Lannea schweinfurthii is a small to medium-sized deciduous tree within the Anacardiaceae family. The tree is sometimes called 'bastard marula' or 'false marula' because when it is without flowers or fruits, it become quite similar to the marula tree and sometimes it's confused for the marula tree. Extracts of the species is used in traditional human and veterinary medical practices.

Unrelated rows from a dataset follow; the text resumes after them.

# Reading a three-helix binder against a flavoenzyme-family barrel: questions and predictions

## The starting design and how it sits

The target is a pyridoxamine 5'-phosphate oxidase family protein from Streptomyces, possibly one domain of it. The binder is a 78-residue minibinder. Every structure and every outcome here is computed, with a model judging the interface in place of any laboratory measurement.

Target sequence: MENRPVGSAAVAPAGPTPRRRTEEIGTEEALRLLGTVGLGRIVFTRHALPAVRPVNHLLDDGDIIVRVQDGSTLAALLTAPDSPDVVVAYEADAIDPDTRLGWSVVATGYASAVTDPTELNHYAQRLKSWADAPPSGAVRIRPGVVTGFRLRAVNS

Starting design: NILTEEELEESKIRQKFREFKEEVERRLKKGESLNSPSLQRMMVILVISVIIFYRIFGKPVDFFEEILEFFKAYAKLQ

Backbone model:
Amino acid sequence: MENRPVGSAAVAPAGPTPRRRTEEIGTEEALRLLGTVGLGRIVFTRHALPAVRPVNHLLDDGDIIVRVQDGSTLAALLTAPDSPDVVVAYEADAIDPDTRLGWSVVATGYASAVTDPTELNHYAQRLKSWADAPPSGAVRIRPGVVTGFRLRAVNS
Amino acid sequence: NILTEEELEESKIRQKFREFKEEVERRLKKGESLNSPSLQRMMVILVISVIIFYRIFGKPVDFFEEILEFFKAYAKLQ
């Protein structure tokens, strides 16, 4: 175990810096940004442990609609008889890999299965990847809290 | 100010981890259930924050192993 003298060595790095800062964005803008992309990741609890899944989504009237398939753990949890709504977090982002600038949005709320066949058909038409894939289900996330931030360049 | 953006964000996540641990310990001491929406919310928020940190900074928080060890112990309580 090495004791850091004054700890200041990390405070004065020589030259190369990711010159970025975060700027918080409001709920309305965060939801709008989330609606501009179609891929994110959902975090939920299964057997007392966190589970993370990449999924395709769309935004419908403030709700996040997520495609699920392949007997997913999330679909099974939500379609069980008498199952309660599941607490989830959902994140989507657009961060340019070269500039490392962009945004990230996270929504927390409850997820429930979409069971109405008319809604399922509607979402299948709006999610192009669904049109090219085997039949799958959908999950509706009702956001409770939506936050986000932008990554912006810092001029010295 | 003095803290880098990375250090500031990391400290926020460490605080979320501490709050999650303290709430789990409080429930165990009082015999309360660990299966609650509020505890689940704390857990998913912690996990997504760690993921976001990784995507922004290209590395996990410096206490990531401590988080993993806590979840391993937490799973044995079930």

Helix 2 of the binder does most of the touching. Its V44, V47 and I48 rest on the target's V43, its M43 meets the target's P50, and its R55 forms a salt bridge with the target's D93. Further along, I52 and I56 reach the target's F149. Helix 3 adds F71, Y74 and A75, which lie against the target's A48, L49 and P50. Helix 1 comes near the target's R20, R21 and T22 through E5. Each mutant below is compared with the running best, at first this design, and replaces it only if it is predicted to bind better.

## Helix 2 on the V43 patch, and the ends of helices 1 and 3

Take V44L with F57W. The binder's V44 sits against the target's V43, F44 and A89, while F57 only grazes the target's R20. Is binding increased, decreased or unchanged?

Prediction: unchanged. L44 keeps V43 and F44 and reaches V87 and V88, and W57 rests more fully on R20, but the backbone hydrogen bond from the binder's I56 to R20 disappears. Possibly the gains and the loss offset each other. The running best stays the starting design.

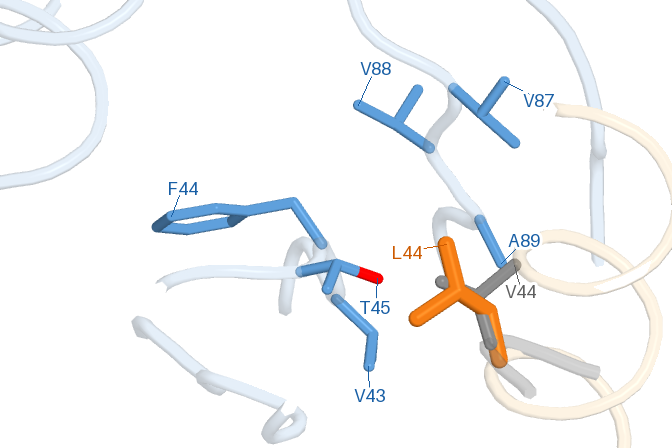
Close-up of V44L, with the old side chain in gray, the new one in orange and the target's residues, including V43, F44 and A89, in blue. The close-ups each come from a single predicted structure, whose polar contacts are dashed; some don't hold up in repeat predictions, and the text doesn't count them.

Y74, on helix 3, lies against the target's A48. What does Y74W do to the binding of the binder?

It has three varieties that are recognized by their leaf-blade outline and hairiness of leaves.

== Description ==
The species is capable of growing up to 22 m in height, but the common range is between 3-15m. It has an open or spreading crown with drooping branches bearing foliage at its end, bark is usually flaky and grey to brownish in color, but young stems tending to be pubescent become flaky when mature. Leaves are imparipinnately compound, with about 1-5 pairs of leaflets; leaf-blade is broadly ovate to elliptic in outline. Inflorescence is spike-like racemes; flowers are greenish yellow to yellow colored, fruit is an ellipsoid berry, which grows up to 12 mm long and is red-brown when ripe.

== Distribution ==
The species occurs in a wide range of environments in East Tropical Africa, but is also found in parts of North East Africa and Southern Africa. It has been reported in Somalia, Kenya and southwards towards South Africa.

== Chemistry ==
Chemical compounds isolated from the stem and root bark of the species include flavanoids: epicatechin gallate, catechin, and rutin; triterpenoids: b-sitosterol, sitosterol, sitosterol glucoside, lupeol, and lupenone, and alkyl cardonols: cyclohexenones and cyclohexenols.

== Uses ==
The root and stem bark is commonly used to treat a variety of ailments including blood disorders like Anemia, gastro-intestinal disorders such as diarrhea, dysentery, and stomach pains, sores and wounds and to treat infections such as abscesses, boils, skin rashes and gonorrhea. In Tanzania and Zimbabwe it is also used to treat animal related health issues such as coccidiosis and corridor disease.